The new HHS head also discussed more broadly his mission after taking over the department’s helm, the mess created by the Biden administration, his job’s challenges, and recent developments thanks to DOGE.
“HHS is a $1.9 trillion agency. It’s the biggest agency in the government. And during the Biden administration, President Biden increased its budget by 38% and increased the workforce by 17%.”
“And by every metric by which we measure public health, health accelerated its decline.”
“When I came to HHS, what I found was a sprawling bureaucracy,” with functional duplication of departments, rampant redundancy and overstaffing, with various sub-agencies often acting in a territorial, self-protecting manner rather than a synergistic one.
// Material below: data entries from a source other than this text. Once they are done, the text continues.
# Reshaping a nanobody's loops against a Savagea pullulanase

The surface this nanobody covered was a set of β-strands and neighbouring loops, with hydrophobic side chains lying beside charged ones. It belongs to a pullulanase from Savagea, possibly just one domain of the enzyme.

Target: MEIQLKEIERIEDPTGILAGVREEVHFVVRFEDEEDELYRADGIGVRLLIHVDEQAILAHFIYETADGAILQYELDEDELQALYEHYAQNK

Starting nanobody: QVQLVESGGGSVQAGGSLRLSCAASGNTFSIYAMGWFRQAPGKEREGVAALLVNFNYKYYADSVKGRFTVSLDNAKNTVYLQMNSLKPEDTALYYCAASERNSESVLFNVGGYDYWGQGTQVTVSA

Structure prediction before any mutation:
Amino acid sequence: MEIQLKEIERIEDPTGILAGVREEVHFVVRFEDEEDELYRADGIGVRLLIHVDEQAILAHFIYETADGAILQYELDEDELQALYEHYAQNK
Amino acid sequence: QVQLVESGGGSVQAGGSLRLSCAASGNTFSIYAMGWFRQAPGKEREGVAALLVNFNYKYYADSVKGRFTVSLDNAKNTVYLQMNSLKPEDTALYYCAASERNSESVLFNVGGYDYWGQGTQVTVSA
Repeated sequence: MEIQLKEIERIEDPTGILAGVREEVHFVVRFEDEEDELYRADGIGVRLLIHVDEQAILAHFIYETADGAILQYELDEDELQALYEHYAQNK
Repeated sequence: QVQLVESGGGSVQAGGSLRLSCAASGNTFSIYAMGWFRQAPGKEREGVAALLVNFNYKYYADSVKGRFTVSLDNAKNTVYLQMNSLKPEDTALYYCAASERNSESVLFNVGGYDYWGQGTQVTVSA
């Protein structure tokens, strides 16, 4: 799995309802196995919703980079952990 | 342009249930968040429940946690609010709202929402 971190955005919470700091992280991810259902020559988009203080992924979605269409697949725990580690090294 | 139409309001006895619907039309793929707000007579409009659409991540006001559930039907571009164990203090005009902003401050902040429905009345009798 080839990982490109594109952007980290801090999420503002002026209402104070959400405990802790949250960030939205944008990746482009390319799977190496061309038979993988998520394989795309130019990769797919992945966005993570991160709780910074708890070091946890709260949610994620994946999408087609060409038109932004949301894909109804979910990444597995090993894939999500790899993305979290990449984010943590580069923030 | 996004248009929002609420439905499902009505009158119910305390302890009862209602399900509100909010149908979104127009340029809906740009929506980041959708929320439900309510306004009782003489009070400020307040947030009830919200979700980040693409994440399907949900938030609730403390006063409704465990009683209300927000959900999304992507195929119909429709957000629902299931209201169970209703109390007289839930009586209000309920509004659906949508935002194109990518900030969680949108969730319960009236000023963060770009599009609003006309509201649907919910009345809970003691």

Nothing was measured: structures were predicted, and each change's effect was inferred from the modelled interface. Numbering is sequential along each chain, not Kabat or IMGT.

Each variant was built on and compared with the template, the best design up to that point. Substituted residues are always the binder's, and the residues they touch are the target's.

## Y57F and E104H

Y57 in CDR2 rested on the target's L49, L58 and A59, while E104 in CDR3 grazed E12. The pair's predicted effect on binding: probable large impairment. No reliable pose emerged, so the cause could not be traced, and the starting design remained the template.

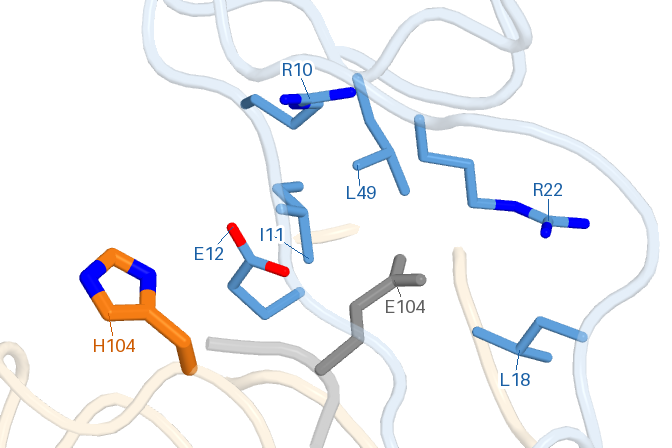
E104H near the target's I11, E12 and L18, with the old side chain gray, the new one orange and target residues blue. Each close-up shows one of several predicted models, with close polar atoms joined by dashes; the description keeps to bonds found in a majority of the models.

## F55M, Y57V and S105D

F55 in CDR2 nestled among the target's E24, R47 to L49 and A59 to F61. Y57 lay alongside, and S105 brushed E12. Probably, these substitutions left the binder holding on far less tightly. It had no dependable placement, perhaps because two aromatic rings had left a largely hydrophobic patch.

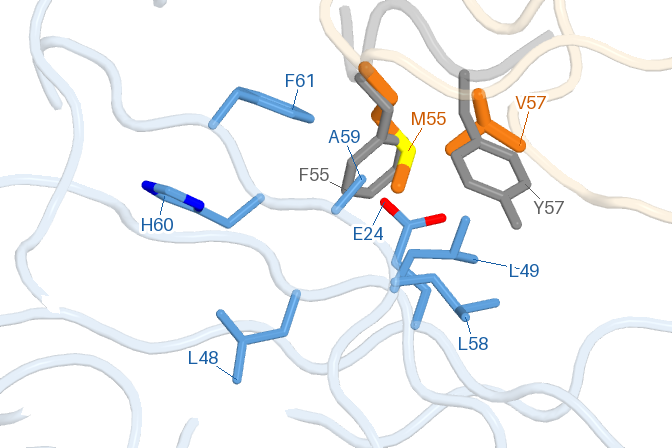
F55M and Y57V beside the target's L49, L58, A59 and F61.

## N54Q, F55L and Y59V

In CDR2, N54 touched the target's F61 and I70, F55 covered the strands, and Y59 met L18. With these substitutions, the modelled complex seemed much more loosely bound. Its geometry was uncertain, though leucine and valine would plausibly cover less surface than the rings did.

“Perverse incentives” sometimes drive employee’s work,” he noted.
Despite his short tenure at HHS, with the help of DOGE, Kennedy has already released 20,000 “bureaucrats” from the department’s ranks.
“We’re going from 82,000 personnel to 62,000,” said Kennedy, carefully pointing out, “We’re keeping the scientists and frontline providers.”
Kennedy said that it has been really hard to fight against the problems at HHS and NIH over the last 40 years from “the outside.”
But “now I’m on the inside,” he declared. “This is the purpose of my life. It’s what I’m going to do over the next four years.”
He concluded:
President Trump promised to return the American dream to Americans.
A healthy person has a thousand dreams. A sick person only has one.